Seis años atrás Wanda había entrado en el despacho de Yugo. Yugo alzó la cabeza y la contempló con sus ojos reconstruidos que le hacían parecer un búho y, como de costumbre, necesitó unos momentos para reconocerla.
–Vaya, pero si es mi querida amiga Wanda -dijo por fin-. Pero, ¿por qué estás tan triste? Una joven tan atractiva como tú nunca tendría que sentirse triste.
–Nadie me quiere -dijo Wanda sin controlar el temblor de su labio inferior.
–Oh, vamos, eso no es cierto.
–Sólo quieren al nuevo bebé. Ya no les importo.
–Yo te quiero, Wanda.
–Bueno, tío Yugo, pues entonces eres el único.
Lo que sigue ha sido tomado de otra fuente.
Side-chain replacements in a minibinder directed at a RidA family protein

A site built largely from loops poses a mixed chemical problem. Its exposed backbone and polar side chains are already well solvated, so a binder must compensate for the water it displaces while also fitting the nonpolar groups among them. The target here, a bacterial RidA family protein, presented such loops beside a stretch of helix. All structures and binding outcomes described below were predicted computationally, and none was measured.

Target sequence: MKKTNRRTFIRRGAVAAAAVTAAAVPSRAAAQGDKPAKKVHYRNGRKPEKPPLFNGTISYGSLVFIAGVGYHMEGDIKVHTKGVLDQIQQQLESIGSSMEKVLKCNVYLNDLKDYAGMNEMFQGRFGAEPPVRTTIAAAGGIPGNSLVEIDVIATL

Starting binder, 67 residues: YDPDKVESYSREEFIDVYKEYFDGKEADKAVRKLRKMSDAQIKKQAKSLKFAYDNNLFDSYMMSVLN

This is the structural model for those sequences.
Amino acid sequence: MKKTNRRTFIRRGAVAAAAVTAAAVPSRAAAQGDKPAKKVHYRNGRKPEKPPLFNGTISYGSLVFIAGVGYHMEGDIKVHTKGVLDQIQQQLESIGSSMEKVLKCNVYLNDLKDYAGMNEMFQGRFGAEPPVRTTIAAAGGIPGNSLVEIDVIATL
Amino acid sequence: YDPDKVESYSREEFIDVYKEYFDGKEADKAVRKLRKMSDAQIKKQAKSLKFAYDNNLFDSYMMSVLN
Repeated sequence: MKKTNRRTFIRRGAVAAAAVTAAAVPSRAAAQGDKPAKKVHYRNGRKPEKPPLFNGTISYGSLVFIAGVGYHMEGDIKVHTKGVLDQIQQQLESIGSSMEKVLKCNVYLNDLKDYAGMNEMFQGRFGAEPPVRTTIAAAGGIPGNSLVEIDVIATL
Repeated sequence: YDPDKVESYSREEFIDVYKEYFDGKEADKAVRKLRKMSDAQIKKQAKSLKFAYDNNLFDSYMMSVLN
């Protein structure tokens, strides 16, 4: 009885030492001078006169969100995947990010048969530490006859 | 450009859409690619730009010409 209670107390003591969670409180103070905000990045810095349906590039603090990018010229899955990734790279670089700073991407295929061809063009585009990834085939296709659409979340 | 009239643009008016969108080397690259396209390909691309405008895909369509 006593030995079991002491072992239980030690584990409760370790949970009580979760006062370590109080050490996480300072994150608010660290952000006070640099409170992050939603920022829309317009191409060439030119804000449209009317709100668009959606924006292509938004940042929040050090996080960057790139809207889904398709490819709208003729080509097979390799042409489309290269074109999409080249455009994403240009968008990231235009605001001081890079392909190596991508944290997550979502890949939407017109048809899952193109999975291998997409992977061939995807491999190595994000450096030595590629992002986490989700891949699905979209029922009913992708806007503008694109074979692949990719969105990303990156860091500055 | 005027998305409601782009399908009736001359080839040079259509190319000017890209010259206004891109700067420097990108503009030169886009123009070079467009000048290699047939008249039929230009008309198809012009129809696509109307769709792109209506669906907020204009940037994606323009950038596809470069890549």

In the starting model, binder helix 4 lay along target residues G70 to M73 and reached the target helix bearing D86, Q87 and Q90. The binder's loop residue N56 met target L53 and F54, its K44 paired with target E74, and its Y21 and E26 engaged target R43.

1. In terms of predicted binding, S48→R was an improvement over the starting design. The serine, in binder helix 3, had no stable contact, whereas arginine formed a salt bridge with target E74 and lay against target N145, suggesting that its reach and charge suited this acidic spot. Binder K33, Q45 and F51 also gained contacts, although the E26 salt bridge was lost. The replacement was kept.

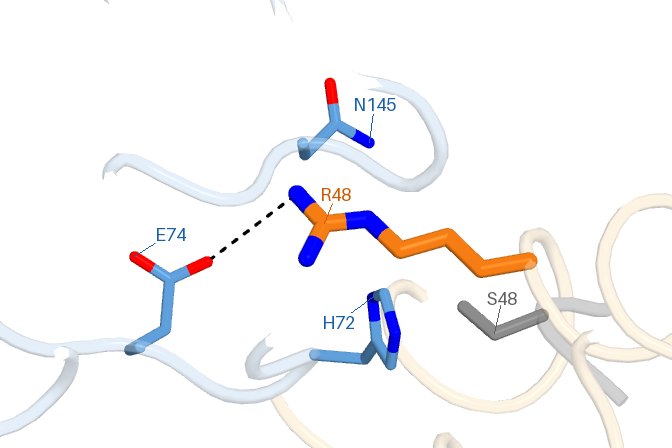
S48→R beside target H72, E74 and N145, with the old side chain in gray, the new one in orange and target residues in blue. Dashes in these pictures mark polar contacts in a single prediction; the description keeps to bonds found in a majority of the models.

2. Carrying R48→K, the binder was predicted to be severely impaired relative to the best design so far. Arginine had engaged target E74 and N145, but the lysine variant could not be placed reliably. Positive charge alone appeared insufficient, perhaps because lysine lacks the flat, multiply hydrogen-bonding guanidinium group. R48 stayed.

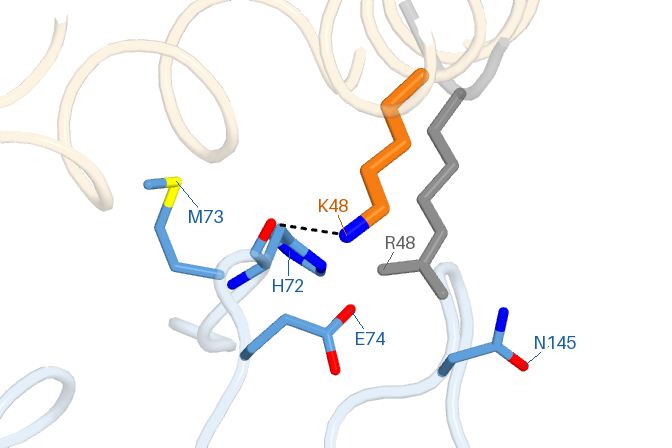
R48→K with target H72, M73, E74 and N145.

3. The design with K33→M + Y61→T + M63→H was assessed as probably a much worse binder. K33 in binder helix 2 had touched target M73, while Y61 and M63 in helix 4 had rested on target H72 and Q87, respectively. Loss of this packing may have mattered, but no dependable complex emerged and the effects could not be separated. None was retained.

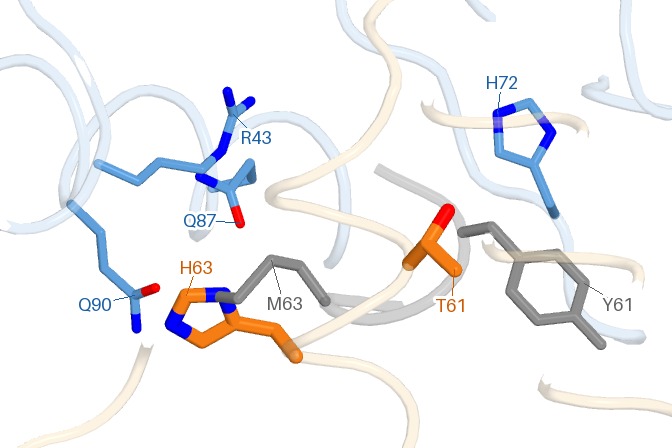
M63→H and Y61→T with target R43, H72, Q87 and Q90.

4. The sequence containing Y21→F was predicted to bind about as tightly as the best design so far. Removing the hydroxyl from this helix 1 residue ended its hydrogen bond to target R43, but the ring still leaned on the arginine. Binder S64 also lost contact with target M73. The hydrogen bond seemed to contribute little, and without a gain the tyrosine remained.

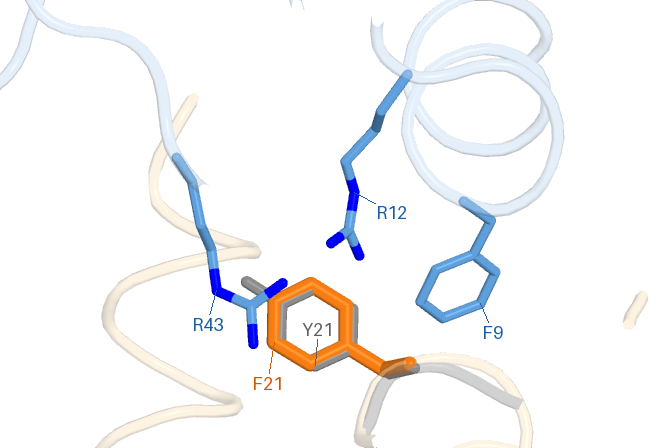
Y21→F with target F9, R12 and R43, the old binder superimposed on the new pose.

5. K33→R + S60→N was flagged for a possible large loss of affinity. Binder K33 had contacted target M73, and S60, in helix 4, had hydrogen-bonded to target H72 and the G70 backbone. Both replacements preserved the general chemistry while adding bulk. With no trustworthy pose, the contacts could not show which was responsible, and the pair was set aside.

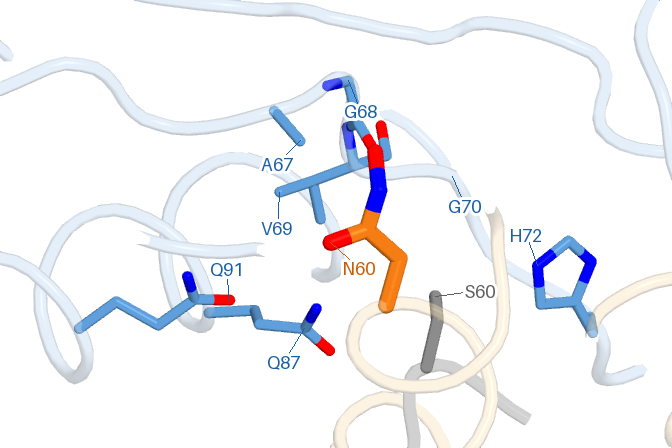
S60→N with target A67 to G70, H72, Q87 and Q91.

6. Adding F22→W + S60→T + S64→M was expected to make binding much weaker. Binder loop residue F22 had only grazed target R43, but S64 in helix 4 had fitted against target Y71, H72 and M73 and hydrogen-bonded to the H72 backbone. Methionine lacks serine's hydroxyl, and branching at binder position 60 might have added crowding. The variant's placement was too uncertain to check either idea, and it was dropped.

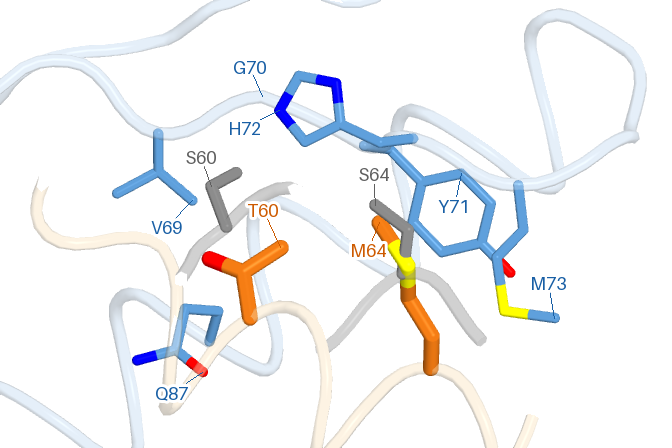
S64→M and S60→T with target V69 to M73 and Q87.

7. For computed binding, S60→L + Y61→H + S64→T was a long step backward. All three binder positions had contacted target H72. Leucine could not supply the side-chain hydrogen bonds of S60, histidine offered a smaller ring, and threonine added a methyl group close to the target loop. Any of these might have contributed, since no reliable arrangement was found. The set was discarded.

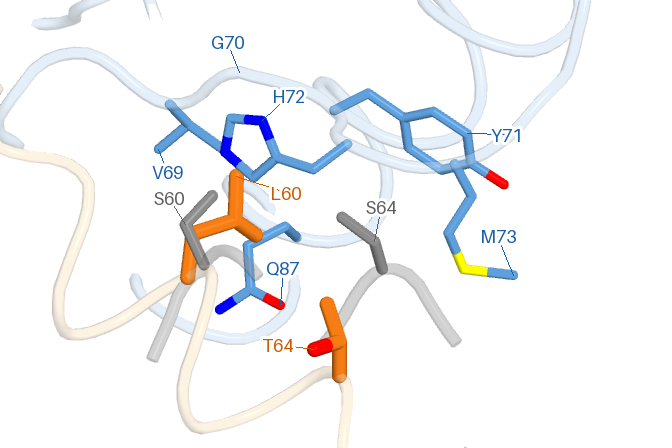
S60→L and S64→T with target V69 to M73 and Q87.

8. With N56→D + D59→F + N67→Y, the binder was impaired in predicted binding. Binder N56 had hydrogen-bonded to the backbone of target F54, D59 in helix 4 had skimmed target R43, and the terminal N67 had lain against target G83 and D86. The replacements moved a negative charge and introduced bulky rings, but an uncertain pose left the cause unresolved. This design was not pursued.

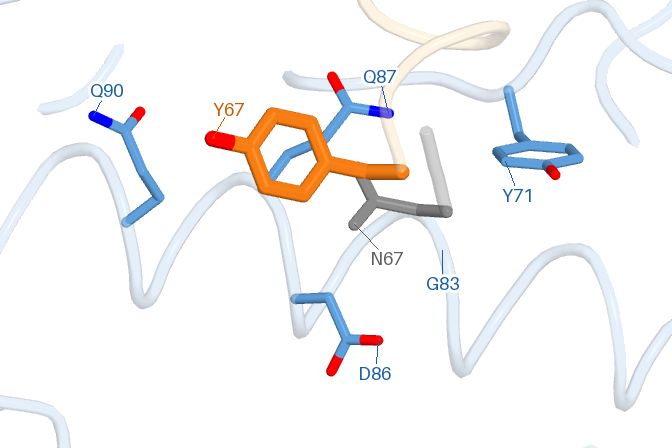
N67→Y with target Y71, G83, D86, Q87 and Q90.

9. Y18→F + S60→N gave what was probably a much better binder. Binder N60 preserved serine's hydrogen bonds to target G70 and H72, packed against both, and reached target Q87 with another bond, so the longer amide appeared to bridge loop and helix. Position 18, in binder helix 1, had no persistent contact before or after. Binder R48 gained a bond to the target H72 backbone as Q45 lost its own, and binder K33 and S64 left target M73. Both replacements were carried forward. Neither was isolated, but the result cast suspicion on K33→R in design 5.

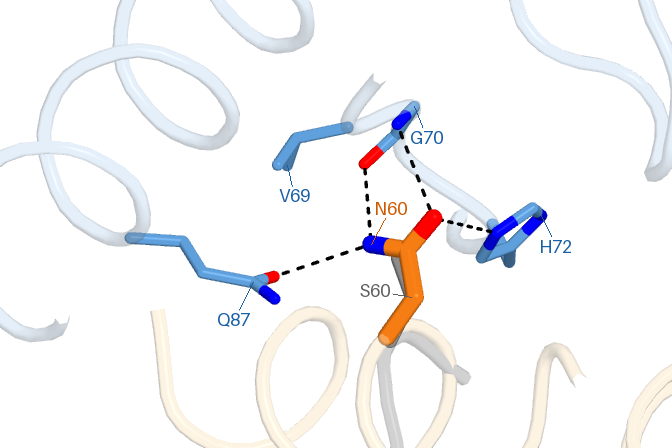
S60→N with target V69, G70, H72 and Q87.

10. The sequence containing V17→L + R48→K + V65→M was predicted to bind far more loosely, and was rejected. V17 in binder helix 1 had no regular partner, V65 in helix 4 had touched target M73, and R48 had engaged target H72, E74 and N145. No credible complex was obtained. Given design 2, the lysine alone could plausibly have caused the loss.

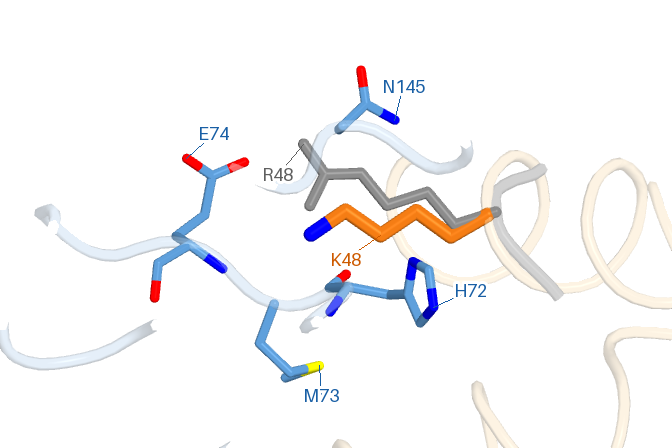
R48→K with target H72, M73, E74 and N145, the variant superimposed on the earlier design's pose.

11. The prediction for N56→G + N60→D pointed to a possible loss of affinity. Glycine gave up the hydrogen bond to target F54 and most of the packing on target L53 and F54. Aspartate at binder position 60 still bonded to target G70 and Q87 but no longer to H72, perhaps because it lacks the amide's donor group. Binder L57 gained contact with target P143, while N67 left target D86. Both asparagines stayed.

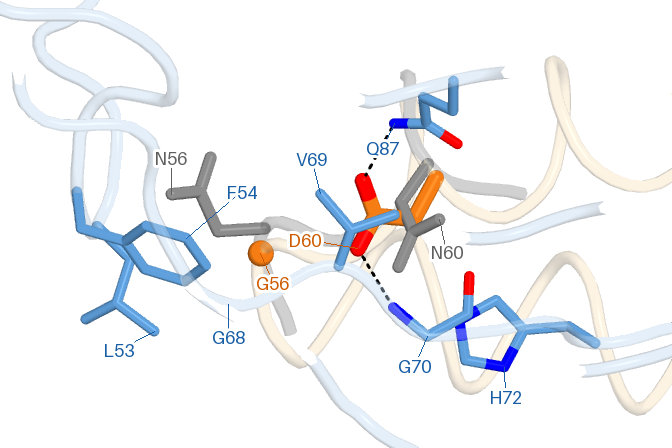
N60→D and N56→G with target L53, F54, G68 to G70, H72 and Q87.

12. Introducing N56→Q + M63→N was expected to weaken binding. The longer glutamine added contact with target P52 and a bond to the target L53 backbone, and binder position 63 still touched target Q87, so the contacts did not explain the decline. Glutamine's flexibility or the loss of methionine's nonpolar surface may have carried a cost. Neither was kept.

Wanda ya no podía instalarse en su regazo tal y como hacía cuando era más pequeña, pero apoyó la cabeza en su hombro y lloró.
Amaryl no tenía idea de qué podía hacer y sólo se le ocurrió abrazarla.
–No llores -dijo-. No llores.
Por pura simpatía y porque en su vida había tan pocas cosas que merecieran el llanto, descubrió que las lágrimas también se deslizaban por sus mejillas.
–Wanda -dijo con repentina energía-, ¿te gustaría ver algo bonito?
–¿El qué? – sollozó Wanda.
Para Amaryl en la vida y el universo sólo había una cosa bonita.
–¿Has visto alguna vez el Primer Radiante? – preguntó.
–No. ¿Qué es?
–Es lo que tu abuelo y yo utilizamos para hacer nuestro trabajo. ¿Ves? Está aquí mismo.
Señaló el cubo negro que tenía encima del escritorio y Wanda lo contempló sin mucho entusiasmo.
–Eso no es bonito -dijo.
–Aún no -dijo Amaryl-, pero mira lo que ocurre cuando lo activo.
Activó el aparato. La habitación se oscureció y quedó repleta de puntos luminosos y destellos de colores distintos.
–¿Ves? Ahora podemos aumentarlo todo de forma que los puntos se convierten en símbolos matemáticos.
Y eso hicieron. Los datos parecieron salir disparados hacia ellos y el aire se llenó de símbolos de todas clases, letras, números, flechas y formas que Wanda jamás había visto antes.
–¿Verdad que es bonito? – preguntó Amaryl.
–Sí, lo es -dijo Wanda contemplando con mucha atención las ecuaciones que (ella no lo sabía) representaban posibles futuros-. Pero esa parte no me gusta. Creo que no queda bien.